A sloth, Panama

Climate change is no longer a future problem. It is a now problem.

United Nations Environment Programme executive director Inger Andersen

Scientists are clear on the facts of climate change. Now leaders need to be just as clear in their actions.

UN secretary-general Antonio Guterres

Travel that can save the planet

Picking somewhere to go on holiday is difficult at the best of times but with Cop26 just around the corner why not choose a country that is carbon negative.

The first was Bhutan in south-central Asia. Now Suriname and Panama, in Latin America, promote themselves as carbon negative because much of their land is covered in forest, which means they absorb more carbon than they emit.

These three nations are well ahead in the race to net zero. Most countries have pledged to halve their carbon emissions by 2030 but the big goal is to reach zero by 2050.

Starting on Sunday (31st October until 12th November), the international climate change conference Cop26 takes place in Glasgow.

For 13 days leaders from around the world will talk and commit to plans to stop further global warming which is causing extreme weather and sea levels to rise.  

What we know is that greenhouse gases are higher than ever. What we don’t know is if we can lower them in time.

Panama – how to get to zero

Meet the man working to keep Panama at net zero. During an online talk Diwigdi Valiente head of sustainability at the Panamanian ministry of tourism shared how they are making sustainability the easy and natural choice.


“We have been working very closely with different institutions within the Government of Panama. We have been working with the minster of environment, with the minister of culture, to educate the community, educate the citizens, educate the tourists, in order to reduce our carbon emissions but also to protect our carbon sinks.”


“It is very important that people recognise the importance of the ecosystems; the importance of keeping forests, mangroves, coral reefs, seagrass all in good shape because those are the ecosystems that allow us to actually sequester the carbon from the atmosphere.  

“We are probably sequestering even more carbon than Panama needs so we are doing a favour to other countries as well.”


“The key here is to work together with the communities so they recognise the value that different ecosystems have, not only from a carbon perspective, but also the non-carbon related benefits that the ecosystems give to the community and to the country.”


“There are big extensions of mangroves where trails can be built in order to develop tourism and then the communities have an economic incentive to keep the mangroves alive and not to cut them.

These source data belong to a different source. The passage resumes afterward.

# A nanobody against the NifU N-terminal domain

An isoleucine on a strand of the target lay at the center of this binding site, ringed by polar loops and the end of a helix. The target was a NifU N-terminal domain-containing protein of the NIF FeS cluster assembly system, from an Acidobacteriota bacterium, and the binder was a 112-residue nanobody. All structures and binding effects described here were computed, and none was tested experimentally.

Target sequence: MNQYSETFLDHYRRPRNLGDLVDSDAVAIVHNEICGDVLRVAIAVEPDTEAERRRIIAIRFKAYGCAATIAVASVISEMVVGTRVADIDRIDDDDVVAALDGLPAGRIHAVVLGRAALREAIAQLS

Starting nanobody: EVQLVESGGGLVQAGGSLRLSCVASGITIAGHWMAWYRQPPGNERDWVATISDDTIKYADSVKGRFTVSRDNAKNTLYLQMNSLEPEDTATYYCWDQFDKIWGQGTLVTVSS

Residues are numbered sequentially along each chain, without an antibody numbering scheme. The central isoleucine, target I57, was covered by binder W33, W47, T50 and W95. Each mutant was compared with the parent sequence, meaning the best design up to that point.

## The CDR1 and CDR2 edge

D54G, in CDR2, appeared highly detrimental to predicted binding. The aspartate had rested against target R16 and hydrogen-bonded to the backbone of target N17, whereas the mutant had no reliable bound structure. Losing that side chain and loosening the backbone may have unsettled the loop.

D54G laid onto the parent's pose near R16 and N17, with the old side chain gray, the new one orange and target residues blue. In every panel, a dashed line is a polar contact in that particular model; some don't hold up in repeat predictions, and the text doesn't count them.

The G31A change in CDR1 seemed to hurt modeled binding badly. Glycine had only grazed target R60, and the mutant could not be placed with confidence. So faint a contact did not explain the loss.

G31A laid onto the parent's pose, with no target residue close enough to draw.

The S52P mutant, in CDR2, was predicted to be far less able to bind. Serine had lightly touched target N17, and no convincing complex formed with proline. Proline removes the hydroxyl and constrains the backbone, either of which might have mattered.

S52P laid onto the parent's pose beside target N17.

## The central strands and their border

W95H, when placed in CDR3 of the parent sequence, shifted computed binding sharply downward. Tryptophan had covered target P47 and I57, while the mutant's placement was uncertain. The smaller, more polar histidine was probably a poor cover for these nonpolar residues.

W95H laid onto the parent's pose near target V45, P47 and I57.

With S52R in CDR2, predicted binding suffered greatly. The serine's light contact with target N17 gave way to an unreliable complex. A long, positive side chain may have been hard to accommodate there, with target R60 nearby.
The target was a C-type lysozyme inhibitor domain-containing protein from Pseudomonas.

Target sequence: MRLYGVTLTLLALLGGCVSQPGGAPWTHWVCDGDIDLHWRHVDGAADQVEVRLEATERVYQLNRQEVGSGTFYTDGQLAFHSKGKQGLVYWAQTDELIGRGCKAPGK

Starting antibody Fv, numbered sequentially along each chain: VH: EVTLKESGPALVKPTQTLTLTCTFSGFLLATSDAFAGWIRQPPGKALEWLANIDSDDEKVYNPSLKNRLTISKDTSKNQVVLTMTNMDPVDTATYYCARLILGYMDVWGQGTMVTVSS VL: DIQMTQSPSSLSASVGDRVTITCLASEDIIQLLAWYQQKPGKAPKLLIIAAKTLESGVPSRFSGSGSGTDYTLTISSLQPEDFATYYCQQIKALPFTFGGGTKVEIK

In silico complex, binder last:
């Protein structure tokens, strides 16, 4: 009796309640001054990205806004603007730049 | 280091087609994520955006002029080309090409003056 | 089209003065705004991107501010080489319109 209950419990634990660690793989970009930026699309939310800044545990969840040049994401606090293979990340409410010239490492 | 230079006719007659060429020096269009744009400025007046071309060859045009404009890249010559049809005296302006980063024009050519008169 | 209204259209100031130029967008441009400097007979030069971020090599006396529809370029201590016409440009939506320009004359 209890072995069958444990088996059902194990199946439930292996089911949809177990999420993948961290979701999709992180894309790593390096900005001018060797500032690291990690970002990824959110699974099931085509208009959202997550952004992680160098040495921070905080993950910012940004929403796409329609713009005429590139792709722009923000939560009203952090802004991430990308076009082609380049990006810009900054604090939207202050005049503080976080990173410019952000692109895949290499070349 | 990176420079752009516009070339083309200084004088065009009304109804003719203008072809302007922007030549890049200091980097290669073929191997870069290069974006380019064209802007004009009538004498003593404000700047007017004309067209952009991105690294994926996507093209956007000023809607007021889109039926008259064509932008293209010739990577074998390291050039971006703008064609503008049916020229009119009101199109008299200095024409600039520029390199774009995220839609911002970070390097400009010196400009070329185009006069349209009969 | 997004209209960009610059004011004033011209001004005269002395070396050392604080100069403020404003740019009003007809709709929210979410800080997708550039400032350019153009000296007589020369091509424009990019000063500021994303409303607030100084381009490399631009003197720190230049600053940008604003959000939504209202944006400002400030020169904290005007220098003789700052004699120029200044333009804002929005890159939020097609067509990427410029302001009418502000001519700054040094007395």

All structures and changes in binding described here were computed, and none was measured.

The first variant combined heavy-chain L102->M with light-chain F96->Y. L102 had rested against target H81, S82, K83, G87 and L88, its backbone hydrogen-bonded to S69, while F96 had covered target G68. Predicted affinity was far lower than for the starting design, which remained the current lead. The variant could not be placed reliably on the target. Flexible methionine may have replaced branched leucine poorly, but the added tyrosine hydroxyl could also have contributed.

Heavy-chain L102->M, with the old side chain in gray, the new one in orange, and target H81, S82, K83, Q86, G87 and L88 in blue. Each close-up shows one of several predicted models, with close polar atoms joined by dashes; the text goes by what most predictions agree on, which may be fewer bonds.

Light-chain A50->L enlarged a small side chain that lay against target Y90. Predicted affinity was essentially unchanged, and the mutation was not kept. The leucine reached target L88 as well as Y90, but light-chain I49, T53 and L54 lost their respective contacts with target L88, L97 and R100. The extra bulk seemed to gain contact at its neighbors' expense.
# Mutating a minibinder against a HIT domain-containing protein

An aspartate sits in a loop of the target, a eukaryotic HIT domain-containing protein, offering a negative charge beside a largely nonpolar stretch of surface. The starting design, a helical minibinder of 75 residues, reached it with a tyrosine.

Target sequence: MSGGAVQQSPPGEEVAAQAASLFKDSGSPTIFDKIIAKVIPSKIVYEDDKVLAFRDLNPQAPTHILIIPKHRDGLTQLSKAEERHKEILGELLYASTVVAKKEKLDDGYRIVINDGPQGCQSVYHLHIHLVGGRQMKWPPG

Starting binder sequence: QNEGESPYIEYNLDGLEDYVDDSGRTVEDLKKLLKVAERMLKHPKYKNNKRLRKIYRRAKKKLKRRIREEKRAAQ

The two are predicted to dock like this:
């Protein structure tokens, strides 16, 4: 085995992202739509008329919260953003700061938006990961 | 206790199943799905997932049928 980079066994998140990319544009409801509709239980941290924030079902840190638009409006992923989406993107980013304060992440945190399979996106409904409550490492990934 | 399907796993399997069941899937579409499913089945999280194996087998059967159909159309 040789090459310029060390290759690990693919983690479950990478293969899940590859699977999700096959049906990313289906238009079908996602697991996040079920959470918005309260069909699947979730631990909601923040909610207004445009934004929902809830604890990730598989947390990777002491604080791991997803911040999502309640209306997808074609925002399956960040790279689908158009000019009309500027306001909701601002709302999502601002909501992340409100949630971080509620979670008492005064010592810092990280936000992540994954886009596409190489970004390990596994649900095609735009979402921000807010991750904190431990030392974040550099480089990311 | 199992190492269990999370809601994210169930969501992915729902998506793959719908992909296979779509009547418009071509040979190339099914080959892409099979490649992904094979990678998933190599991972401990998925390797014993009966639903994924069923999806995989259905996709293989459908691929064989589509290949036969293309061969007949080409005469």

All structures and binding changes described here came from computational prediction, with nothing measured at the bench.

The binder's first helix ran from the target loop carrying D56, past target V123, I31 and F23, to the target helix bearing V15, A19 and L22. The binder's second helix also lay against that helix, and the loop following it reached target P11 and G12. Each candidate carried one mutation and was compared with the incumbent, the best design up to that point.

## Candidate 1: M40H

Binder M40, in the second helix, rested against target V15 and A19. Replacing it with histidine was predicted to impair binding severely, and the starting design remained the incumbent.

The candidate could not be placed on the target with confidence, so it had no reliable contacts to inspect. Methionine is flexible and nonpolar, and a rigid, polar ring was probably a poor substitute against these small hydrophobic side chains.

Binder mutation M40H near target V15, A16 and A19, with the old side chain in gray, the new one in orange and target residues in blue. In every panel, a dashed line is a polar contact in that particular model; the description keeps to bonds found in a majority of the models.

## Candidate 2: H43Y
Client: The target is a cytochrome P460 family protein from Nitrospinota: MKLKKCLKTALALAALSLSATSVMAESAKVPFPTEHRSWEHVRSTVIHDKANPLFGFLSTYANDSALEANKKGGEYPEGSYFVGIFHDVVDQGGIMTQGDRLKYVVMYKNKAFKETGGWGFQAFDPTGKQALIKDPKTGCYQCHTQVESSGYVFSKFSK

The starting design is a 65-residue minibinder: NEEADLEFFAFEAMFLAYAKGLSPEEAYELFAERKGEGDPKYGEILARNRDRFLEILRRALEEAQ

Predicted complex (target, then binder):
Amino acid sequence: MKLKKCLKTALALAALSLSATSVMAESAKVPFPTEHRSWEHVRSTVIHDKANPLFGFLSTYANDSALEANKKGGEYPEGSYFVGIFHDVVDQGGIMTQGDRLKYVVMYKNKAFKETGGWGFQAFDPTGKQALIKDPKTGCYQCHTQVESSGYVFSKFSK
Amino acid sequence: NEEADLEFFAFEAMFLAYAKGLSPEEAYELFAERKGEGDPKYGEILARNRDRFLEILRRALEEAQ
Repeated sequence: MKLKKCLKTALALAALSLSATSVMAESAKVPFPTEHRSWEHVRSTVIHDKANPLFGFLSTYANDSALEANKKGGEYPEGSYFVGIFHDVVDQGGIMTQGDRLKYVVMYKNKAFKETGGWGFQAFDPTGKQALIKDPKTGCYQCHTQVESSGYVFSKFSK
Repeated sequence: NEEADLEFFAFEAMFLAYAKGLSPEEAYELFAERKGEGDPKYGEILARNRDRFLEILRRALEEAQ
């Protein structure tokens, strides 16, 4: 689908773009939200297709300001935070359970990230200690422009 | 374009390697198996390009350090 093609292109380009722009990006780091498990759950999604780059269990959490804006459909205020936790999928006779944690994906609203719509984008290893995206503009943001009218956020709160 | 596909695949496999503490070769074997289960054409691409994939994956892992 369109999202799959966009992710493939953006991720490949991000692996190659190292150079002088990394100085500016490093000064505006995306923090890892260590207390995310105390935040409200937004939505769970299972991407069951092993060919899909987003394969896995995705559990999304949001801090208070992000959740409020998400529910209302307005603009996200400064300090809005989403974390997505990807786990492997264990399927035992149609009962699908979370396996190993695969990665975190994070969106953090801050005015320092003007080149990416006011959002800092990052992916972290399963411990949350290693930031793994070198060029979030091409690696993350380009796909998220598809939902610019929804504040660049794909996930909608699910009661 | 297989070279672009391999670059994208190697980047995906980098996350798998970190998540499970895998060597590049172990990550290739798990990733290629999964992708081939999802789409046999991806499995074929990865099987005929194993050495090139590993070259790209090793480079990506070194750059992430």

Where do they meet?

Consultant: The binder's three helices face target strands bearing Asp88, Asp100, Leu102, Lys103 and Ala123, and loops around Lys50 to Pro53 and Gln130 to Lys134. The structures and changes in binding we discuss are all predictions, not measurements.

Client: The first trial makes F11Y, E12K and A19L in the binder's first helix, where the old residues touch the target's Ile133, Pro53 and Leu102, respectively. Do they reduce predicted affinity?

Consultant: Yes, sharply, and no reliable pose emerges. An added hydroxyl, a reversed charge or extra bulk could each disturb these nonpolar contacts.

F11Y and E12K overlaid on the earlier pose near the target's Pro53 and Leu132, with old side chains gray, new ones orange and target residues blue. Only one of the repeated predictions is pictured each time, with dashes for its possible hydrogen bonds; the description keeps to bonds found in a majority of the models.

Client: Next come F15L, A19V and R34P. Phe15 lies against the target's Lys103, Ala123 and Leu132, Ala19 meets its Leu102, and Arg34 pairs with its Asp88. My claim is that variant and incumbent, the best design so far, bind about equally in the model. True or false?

“Also, when tourists visit they will understand the value of the mangroves and can support projects to conserve them – but also find a way to make money out of them.

“When we talk about conservation and sustainability, people think that it is related to protecting nature and people and that’s true but we cannot forget that sustainability is having a balance between social, environmental and economic dimensions. If we do not have that economic aspect it’s very difficult to keep the projects that actually protect the ecosystem that allow us to be carbon negative.

“The most important thing is education. Educating the visitors, educating the communities, educating the tour operators, the hotels, the tour guides. They play a very important role.

“If we understand the extent of the problem and how our actions such as buying plastic bottled water, or not compensating our carbon footprint when we travel – understanding the damage we cause the ecosystems is the most important thing. When people are aware of the problem, people can start being part of the solution and trying to find solutions.”

The first step is to walk: coast to coast

“We are trying to find new experiences that are carbon neutral. We have an experience where you can cross from the Pacific to the Atlantic just using your own energy. You start in the Pacific in a sailing boat – seven hours – until you get to the entrance of a river, then you take a bike and you bike for two days to the top of the mountains. Then you trek through the jungle in an amazing forest that has not been touched by humans and then you descend to the Caribbean through the most beautiful and clear rivers that you will see in your life.

“It’s an experience of at least six days which shows you we don’t need fossil fuels to discover a place.

“There are so many activities you can do that can connect you to nature and will make you understand why nature is important that are based on your own energy.”

Indigenous groups

“There is a big opportunity to learn from the indigenous community. I am from an indigenous culture myself which has allowed us as a government to start integrating, not only indigenous people, but also African diaspora, these amazing cultures that came from Africa but were slaves 500 years ago and nowadays have a very big opportunity to be integrated into these development plans. And also we are working with the Mestizos communities that have Spanish descendants and also have a culture that is connected to nature because they live from there, their agriculture depends on nature.

“Understanding how these different cultures interact with nature and have developed knowledge over centuries and millennia can provide big solutions to this global crisis.

“Maybe talking to them we will be able to find solutions that we didn’t know were able to be found.”